* TASK TO COMPLETE *
The lines wanted are those in the data below that include "among".

[Items listed in a dataset]
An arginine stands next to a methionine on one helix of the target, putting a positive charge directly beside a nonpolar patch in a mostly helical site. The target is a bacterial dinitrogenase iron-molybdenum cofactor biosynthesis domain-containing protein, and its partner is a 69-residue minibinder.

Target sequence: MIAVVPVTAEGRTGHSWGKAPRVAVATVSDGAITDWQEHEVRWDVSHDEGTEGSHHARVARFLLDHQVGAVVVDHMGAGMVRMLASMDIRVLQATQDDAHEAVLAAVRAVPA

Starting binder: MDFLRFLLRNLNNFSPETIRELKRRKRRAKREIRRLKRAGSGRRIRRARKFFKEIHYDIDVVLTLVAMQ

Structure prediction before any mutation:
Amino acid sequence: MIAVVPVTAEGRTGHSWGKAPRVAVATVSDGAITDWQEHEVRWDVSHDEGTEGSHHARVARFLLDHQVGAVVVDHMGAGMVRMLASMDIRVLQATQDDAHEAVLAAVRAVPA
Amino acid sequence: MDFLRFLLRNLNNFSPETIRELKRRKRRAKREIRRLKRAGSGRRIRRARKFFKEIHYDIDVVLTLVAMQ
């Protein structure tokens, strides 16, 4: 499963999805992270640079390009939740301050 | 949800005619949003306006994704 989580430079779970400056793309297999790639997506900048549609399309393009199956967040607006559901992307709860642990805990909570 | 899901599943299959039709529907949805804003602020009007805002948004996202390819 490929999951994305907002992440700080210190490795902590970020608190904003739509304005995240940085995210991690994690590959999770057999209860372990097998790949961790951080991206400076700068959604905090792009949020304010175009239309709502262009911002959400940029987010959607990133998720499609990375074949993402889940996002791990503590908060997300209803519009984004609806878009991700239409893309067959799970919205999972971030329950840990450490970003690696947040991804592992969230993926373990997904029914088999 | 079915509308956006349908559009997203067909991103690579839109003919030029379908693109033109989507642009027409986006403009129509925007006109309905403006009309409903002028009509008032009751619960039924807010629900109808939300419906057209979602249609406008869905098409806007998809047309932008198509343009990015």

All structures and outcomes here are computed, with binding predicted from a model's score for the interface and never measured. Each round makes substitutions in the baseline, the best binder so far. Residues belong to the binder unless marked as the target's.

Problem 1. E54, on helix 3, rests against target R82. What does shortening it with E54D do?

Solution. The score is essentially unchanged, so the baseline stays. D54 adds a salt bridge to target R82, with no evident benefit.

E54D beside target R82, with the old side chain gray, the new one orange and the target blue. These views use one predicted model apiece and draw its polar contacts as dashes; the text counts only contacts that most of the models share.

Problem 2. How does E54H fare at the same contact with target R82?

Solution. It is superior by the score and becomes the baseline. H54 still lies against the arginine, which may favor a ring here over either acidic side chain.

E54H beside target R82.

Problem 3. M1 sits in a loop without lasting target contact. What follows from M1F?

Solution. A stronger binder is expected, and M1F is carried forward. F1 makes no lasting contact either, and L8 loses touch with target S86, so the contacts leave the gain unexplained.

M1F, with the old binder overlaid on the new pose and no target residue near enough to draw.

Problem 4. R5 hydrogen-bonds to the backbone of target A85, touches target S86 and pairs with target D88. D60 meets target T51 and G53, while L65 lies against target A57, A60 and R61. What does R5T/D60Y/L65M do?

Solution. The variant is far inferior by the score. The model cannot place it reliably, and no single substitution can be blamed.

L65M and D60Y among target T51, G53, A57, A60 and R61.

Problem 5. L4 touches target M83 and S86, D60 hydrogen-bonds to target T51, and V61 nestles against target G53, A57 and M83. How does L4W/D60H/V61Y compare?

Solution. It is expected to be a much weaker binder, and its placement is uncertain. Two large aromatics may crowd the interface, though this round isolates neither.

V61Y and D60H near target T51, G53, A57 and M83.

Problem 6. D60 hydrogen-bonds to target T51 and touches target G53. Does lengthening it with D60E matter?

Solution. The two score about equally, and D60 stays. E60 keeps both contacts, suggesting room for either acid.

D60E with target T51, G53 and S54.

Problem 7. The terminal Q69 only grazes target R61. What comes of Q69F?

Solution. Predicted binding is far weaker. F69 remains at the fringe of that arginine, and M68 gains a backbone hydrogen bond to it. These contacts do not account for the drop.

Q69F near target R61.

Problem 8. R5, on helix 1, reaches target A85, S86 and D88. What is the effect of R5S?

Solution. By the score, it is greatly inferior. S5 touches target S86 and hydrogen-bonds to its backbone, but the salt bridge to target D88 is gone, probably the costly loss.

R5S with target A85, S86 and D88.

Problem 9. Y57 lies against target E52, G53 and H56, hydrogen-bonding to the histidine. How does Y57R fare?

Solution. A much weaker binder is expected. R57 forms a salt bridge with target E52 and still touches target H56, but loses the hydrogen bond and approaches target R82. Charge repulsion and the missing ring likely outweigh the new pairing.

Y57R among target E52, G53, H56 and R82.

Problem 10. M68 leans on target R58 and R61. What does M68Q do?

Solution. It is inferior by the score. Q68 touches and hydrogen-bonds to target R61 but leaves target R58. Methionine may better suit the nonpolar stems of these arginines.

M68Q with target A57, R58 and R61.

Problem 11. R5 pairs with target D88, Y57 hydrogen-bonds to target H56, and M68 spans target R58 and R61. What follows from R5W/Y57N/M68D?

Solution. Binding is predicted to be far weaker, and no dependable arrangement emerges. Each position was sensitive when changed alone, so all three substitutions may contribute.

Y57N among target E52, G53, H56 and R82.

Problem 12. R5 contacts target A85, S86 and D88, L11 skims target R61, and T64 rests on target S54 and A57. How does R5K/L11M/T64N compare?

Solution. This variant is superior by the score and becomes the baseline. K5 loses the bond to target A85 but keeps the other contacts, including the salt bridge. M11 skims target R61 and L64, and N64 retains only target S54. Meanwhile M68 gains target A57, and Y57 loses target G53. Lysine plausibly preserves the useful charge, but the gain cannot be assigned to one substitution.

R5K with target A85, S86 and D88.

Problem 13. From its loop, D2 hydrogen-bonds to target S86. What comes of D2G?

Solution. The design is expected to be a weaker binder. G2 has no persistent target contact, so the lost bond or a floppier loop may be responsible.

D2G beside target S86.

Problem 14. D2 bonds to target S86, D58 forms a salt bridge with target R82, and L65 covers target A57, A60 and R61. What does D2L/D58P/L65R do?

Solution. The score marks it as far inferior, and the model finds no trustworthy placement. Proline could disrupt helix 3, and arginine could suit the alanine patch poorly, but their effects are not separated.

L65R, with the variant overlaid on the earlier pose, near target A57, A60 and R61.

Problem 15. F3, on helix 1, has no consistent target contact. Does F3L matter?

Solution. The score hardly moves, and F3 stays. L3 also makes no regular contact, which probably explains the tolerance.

* ANSWER SPACE *
L65M and D60Y among target T51, G53, A57, A60 and R61.
Y57R among target E52, G53, H56 and R82.
Y57N among target E52, G53, H56 and R82.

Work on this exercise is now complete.